Analysis of P-Paracetamol
In the analysis of P-Paracetamol, the concentration of the drug in plasma or serum is measured. The analysis is conducted using methods such as high-performance liquid chromatography (HPLC) or immunological techniques. These methods ensure precise and reliable results, which are critical for assessing the risk of toxic effects.
Are high concentrations of paracetamol dangerous?
Paracetamol has low acute toxicity at therapeutic doses, but in cases of overdose, part of the drug is converted to a toxic metabolite (NAPQI) that can cause severe liver damage. Symptoms are often absent initially, but at higher doses, signs of liver injury can appear after 24-36 hours, with rising liver enzymes (ALAT and ASAT). Maximum liver damage typically occurs after 72-96 hours. Severe poisoning can lead to fulminant liver failure, coagulation disorders, encephalopathy, and circulatory collapse.

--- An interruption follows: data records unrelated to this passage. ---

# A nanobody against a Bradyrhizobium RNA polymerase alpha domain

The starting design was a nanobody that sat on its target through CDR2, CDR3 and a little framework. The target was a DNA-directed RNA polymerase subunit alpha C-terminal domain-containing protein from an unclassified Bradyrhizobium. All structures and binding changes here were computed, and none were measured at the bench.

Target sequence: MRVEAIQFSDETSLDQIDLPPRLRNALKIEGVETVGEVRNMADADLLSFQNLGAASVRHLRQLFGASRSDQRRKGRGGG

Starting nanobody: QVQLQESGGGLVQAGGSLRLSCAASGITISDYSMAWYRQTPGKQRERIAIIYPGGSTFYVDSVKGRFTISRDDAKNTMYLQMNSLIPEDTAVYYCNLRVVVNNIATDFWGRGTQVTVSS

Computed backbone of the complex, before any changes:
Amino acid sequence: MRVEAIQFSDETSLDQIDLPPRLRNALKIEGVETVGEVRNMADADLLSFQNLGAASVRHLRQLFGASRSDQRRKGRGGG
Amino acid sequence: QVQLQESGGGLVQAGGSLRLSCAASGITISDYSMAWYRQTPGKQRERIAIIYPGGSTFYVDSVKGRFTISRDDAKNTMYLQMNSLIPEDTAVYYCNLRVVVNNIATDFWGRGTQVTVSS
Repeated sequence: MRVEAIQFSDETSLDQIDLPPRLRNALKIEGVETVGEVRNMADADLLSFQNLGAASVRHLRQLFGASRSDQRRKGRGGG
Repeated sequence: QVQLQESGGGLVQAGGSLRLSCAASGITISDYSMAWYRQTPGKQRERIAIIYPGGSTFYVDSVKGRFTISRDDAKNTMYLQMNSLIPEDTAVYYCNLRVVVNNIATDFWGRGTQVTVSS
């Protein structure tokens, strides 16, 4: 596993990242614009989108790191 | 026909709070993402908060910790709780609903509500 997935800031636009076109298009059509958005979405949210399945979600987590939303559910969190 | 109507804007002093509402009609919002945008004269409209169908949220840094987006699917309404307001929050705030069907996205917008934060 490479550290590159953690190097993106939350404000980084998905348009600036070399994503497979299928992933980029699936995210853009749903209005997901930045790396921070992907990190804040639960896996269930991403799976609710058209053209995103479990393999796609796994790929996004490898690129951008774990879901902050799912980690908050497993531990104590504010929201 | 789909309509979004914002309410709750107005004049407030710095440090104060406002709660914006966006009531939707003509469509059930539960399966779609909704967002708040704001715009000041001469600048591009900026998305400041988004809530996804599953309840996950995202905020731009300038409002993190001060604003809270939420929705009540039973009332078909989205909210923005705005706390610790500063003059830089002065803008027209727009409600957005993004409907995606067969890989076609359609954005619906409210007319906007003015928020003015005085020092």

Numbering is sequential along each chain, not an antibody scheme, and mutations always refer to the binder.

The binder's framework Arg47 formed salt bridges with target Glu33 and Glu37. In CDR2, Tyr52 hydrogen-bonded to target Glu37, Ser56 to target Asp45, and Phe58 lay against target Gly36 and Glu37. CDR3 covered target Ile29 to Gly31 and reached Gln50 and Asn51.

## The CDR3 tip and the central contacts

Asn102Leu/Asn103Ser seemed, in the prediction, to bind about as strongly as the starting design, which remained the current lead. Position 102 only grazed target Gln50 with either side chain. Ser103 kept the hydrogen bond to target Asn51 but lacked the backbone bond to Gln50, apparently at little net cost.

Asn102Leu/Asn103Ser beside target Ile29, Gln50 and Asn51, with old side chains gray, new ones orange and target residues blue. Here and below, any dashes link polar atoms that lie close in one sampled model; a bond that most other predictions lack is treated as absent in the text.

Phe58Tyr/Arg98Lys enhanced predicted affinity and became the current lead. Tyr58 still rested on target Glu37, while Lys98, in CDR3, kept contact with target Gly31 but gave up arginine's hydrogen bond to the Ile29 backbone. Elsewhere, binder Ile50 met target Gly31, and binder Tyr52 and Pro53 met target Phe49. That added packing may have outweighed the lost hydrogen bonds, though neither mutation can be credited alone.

Symptoms of paracetamol overdose
Nausea and vomiting may occur within a few hours after an overdose. These symptoms often subside within a day. Later, abdominal pain and signs of liver injury, such as elevated transaminases and increased prothrombin complex (PK-INR), may develop after 1-2 days. In severe poisoning, kidney impairment, hypoglycemia, metabolic acidosis, and altered mental status may occur. Early mental status changes are sometimes seen with very high serum concentrations of paracetamol (>4000 µmol/L).
Reference ranges for P-Paracetamol
- Not detectable: Less than 33 nmol/L
- Toxic concentration: Over 300 nmol/L (depending on the time since ingestion)
In suspected overdose cases, it is important to interpret the P-Paracetamol level in relation to the time of ingestion. Nomograms (e.g., Rumack-Matthew nomogram) are used as needed to assess the risk of liver damage and the need for treatment.
Acute treatment for paracetamol poisoning
Intravenous treatment with acetylcysteine (NAC) is the first-line therapy in suspected or confirmed toxic paracetamol overdose. Acetylcysteine acts as a precursor to glutathione, neutralizing the toxic metabolite NAPQI. Treatment should begin immediately in suspected overdose cases, especially if P-Paracetamol cannot be analyzed within 8 hours.
- Adults and children over 6 years: Treatment is recommended for ingestion exceeding 150 mg/kg body weight.
- Children under 6 years: Treatment is recommended for ingestion exceeding 200 mg/kg body weight.
Regular monitoring of P-Paracetamol and liver function tests (ALAT, ASAT, PK-INR) is necessary during the treatment process.